[SOURCE RECORDS — start]

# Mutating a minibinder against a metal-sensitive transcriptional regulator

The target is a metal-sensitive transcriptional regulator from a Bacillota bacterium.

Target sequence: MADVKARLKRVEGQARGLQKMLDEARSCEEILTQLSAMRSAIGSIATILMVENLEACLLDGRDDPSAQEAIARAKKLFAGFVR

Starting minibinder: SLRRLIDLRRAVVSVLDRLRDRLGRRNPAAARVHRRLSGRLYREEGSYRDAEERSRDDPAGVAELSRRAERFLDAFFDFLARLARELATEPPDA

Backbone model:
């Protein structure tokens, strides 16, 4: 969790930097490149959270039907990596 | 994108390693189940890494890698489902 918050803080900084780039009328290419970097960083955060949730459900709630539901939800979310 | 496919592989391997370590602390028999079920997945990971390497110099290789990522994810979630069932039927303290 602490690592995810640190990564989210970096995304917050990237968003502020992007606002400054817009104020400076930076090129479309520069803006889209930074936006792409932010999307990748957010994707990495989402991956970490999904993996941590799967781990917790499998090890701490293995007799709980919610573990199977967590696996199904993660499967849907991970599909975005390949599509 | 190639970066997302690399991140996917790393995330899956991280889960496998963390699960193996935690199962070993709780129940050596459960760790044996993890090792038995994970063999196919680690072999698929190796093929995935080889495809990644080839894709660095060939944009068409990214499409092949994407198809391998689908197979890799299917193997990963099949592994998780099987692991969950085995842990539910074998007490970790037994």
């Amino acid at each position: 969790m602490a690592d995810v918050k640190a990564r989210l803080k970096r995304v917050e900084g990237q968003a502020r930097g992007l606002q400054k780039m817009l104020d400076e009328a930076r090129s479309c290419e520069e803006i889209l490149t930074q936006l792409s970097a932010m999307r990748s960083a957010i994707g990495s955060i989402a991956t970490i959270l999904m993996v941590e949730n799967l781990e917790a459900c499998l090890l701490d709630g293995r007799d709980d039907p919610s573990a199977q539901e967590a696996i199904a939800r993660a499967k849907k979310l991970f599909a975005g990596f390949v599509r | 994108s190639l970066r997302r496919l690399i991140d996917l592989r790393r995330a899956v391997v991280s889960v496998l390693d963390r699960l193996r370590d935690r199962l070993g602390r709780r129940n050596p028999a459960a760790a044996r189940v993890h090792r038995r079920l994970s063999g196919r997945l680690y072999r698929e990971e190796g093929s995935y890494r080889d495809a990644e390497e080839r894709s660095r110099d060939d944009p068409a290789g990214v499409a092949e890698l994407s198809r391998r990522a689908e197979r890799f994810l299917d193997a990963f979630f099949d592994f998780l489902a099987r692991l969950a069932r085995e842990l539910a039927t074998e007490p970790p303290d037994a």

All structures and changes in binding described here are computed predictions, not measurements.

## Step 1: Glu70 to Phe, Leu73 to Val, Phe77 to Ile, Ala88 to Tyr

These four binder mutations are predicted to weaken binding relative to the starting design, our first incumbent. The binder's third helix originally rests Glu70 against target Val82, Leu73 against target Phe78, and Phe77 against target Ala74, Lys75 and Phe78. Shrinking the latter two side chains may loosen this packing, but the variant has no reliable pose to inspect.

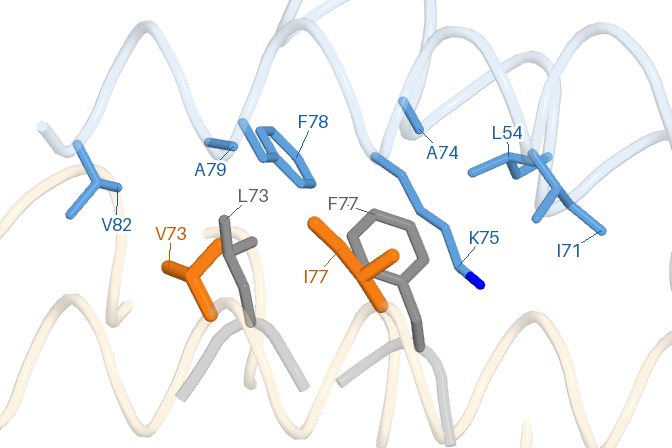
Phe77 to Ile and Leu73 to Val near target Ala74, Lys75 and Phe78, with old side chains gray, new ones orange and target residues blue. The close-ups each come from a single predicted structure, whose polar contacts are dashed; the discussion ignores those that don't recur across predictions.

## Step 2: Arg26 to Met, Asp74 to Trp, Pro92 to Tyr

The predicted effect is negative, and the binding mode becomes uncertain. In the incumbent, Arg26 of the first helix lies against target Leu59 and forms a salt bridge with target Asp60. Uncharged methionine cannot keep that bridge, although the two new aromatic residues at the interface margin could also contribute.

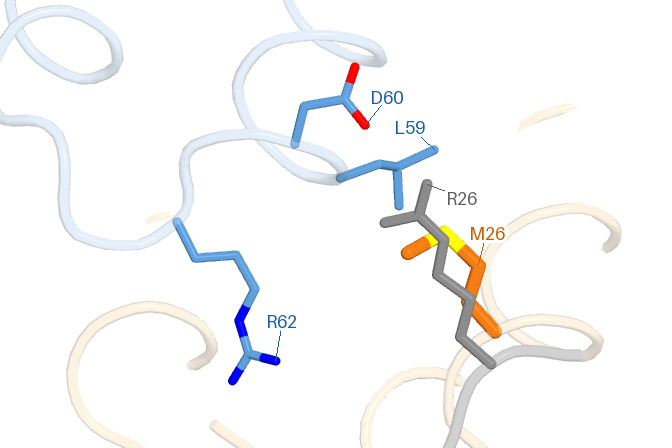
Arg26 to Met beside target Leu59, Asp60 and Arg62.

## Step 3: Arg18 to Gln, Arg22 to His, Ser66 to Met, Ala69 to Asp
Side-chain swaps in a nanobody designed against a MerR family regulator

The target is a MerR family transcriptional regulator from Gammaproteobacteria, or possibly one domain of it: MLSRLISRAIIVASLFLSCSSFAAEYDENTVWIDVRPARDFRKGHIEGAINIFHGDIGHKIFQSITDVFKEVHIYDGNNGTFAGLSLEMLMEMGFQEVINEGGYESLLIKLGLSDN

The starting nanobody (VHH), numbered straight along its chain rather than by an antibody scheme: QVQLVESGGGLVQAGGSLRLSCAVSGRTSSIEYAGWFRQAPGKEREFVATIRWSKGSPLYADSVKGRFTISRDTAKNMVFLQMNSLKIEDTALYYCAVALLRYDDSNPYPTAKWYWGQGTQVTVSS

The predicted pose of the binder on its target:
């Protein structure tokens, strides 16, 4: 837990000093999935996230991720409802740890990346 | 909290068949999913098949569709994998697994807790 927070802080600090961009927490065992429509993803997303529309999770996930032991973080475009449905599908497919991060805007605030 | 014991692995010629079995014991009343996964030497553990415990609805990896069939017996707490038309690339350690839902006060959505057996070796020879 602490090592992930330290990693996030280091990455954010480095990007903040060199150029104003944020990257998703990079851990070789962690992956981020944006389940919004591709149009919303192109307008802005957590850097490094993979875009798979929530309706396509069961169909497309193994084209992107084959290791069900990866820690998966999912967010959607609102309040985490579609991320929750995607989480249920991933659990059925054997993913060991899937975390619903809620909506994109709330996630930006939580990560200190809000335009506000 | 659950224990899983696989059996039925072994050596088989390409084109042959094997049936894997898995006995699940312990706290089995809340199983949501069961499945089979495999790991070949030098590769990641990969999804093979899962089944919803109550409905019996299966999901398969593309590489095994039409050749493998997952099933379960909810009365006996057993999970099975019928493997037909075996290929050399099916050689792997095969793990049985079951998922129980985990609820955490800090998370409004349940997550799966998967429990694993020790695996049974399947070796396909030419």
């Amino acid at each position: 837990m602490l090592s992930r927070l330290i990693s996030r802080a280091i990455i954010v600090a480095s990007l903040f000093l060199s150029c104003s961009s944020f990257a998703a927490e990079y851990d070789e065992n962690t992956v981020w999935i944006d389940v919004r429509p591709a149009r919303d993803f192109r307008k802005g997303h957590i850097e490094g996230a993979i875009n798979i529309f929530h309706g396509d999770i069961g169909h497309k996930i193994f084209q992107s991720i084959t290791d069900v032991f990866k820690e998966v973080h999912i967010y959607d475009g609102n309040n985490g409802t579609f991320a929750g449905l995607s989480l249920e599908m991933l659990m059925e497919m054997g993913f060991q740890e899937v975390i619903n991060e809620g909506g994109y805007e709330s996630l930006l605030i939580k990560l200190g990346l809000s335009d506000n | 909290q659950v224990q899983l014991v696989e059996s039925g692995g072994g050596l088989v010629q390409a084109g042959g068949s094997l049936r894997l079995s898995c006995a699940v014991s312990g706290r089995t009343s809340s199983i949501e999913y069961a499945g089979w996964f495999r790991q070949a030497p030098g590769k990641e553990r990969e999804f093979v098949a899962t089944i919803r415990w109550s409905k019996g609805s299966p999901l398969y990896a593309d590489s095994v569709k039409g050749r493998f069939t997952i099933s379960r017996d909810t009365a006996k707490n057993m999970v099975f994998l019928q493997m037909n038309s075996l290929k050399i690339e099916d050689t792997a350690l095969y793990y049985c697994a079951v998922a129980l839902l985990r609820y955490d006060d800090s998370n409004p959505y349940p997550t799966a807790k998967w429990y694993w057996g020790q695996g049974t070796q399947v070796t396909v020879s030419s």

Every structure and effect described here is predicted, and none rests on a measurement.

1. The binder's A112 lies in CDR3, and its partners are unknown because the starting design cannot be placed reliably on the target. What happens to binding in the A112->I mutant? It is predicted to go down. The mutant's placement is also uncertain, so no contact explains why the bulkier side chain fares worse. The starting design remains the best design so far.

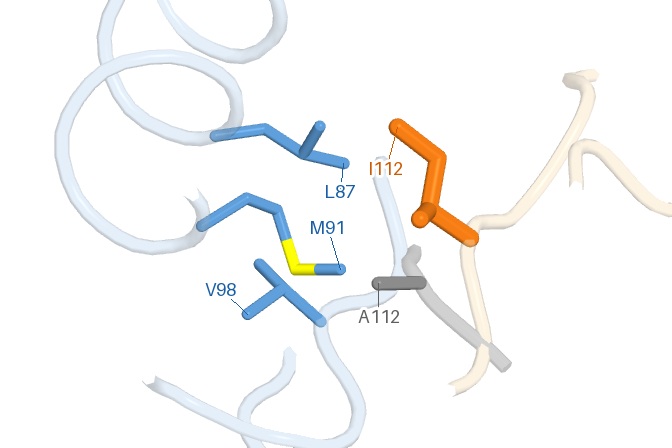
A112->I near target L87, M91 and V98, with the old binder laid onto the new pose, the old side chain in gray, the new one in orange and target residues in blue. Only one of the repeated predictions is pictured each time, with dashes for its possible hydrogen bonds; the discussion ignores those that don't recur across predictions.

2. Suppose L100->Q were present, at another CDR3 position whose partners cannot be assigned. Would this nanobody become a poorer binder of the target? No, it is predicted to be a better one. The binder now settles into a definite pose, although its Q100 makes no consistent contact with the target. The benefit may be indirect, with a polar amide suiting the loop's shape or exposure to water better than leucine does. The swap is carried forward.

[SOURCE RECORDS — finish]
[SOURCE RECORDS — start]

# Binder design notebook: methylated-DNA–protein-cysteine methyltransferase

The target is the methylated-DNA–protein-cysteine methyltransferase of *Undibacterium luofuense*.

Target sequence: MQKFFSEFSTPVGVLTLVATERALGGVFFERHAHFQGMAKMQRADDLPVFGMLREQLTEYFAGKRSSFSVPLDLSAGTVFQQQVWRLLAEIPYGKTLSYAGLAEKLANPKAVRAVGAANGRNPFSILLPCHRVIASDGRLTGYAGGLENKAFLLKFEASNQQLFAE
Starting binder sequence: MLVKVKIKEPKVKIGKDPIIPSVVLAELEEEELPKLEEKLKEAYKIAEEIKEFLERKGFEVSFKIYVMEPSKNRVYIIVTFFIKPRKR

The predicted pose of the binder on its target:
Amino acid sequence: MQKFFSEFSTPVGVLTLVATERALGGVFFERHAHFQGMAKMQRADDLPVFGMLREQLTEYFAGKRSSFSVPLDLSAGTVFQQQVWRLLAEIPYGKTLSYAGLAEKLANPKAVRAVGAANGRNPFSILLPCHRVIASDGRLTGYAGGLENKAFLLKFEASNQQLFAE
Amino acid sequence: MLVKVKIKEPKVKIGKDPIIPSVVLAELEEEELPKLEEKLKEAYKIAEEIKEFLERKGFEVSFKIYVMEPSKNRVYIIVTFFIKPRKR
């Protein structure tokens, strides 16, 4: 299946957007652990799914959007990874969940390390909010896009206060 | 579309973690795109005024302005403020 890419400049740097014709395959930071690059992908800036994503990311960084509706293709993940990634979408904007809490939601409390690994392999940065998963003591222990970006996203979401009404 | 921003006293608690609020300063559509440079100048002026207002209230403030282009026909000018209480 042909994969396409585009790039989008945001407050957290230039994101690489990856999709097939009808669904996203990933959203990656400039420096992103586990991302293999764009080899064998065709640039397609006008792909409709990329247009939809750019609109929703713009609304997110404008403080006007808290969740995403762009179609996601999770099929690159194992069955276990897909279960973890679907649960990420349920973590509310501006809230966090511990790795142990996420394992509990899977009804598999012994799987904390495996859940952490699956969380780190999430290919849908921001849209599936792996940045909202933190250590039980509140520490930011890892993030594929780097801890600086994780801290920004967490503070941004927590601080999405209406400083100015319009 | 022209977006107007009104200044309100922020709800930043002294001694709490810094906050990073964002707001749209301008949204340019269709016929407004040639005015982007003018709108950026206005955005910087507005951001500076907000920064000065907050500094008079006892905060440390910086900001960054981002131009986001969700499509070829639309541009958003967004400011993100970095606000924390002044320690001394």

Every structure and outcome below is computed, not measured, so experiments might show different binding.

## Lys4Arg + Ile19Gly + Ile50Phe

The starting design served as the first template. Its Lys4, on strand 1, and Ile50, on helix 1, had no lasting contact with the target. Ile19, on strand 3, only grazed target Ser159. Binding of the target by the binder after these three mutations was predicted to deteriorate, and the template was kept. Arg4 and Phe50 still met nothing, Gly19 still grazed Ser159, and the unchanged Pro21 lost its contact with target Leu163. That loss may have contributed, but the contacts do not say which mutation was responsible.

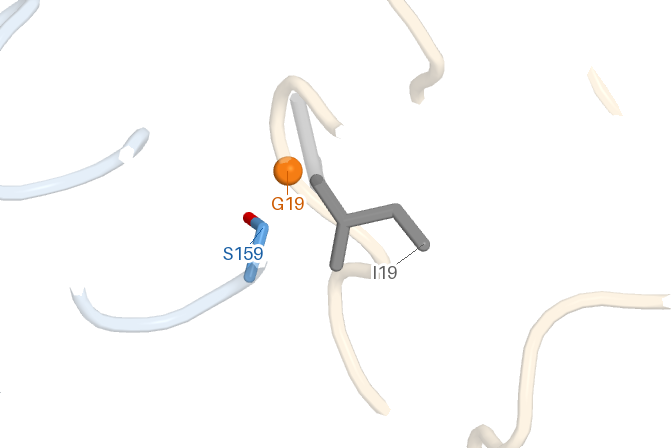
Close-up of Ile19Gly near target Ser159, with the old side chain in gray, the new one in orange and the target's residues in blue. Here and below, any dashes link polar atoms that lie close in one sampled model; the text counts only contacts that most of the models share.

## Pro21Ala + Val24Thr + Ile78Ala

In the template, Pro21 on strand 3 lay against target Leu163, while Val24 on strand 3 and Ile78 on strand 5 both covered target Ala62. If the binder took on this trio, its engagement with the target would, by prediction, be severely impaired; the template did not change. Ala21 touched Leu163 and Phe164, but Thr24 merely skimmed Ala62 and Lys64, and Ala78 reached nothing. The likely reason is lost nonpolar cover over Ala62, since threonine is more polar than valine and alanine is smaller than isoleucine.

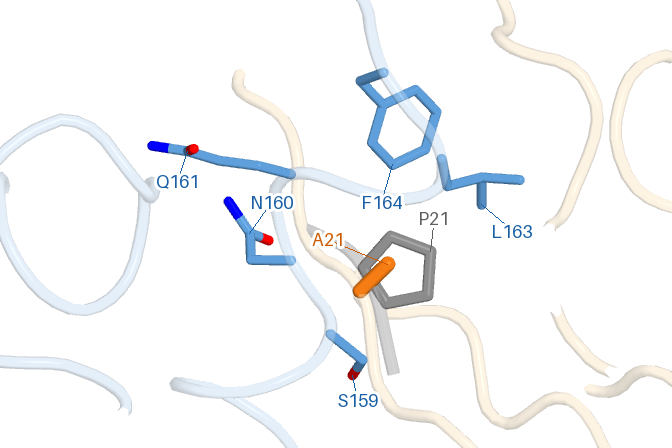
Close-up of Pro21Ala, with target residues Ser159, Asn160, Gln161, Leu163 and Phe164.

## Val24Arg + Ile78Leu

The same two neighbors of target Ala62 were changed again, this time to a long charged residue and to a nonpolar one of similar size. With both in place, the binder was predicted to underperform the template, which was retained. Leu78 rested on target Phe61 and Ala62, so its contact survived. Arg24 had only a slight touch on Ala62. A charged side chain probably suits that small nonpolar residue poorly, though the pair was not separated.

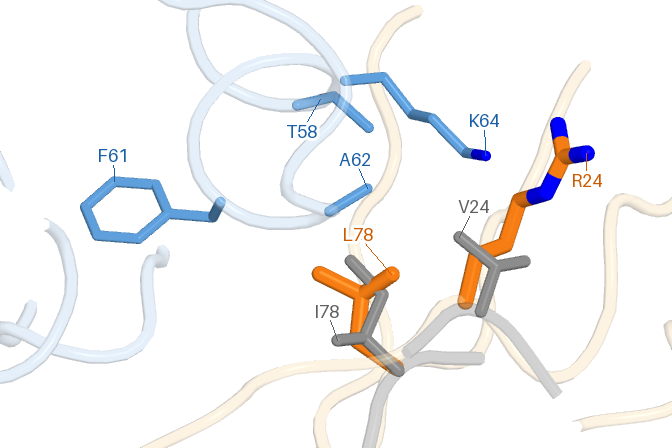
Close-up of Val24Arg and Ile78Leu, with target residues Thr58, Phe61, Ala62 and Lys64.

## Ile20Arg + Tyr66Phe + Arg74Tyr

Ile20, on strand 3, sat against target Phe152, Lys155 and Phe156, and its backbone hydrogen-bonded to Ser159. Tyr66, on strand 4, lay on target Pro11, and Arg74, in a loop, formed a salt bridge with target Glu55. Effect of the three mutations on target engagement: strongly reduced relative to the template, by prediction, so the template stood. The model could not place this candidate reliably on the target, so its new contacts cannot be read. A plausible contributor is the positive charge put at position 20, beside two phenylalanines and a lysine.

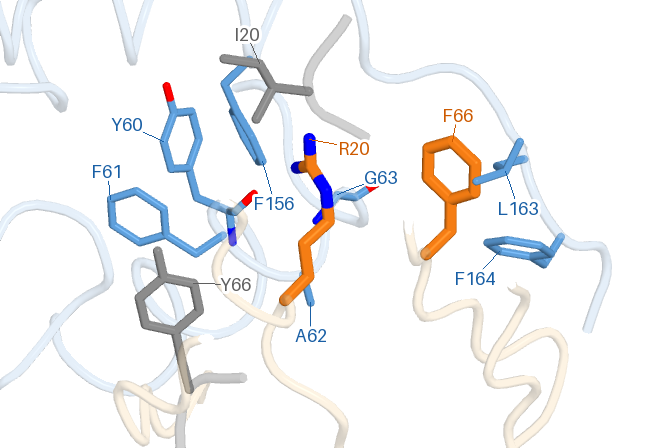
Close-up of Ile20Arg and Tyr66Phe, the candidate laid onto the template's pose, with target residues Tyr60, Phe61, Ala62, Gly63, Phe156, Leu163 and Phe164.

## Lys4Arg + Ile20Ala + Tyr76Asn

[SOURCE RECORDS — finish]
[SOURCE RECORDS — start]

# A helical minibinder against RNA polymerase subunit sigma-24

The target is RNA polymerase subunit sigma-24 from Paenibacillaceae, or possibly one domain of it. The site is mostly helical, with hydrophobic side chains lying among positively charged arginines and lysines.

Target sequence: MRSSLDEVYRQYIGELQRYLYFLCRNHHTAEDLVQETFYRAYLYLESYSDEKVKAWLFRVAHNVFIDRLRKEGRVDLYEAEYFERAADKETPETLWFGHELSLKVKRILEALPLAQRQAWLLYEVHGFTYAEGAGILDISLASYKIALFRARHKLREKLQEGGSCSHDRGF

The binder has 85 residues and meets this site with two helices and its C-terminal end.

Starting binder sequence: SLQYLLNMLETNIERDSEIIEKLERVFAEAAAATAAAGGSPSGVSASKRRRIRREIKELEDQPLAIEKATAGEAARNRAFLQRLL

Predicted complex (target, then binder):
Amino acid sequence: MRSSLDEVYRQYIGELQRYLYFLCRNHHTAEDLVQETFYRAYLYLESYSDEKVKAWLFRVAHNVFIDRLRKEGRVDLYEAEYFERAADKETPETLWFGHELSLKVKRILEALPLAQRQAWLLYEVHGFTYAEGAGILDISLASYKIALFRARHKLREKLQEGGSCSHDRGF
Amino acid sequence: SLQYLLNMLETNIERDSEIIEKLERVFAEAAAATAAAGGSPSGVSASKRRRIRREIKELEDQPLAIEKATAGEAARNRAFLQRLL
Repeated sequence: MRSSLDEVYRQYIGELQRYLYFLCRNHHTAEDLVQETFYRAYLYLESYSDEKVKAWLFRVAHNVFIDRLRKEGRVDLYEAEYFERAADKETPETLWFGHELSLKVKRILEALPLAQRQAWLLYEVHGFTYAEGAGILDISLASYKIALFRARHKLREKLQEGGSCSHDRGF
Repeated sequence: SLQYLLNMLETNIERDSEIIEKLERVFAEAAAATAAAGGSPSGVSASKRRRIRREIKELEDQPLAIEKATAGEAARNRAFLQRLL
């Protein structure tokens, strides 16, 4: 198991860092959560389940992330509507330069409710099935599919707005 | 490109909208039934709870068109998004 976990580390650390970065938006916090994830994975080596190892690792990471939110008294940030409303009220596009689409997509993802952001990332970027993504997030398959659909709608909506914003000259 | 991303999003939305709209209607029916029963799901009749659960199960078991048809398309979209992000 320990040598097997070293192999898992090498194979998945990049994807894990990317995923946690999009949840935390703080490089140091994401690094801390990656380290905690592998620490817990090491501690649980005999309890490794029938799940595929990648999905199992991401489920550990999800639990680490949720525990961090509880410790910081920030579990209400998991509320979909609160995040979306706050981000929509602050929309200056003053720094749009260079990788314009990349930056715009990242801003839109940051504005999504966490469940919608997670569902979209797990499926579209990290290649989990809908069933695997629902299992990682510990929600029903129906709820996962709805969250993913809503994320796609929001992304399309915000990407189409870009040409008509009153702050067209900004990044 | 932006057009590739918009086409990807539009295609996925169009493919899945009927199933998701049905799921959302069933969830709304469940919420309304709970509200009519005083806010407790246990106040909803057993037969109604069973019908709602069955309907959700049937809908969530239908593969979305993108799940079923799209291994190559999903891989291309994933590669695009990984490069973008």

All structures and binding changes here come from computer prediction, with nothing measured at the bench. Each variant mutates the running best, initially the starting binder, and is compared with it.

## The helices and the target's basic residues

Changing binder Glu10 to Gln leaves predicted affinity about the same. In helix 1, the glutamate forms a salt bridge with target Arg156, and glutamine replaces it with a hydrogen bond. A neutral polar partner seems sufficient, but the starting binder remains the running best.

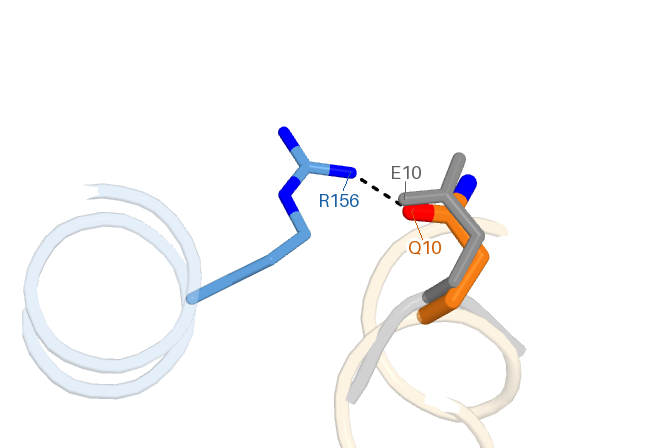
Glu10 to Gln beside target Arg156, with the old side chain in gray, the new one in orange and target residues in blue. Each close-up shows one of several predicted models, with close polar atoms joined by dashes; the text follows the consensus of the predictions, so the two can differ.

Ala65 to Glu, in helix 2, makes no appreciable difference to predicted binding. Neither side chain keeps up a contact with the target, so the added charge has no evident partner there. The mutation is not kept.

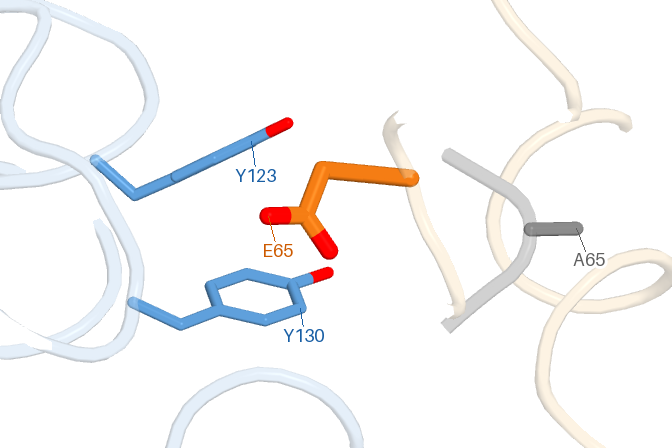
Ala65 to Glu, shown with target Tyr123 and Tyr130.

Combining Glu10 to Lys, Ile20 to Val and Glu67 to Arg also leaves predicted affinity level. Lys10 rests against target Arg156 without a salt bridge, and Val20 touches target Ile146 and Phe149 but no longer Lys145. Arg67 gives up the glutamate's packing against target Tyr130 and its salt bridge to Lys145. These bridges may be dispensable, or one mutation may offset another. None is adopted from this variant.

[SOURCE RECORDS — finish]

◆ **WORK TASK**
The string "helices" may occur in the listing; show every line where it does.

◆ **REPLY TO THE TASK**
The binder has 85 residues and meets this site with two helices and its C-terminal end.
## The helices and the target's basic residues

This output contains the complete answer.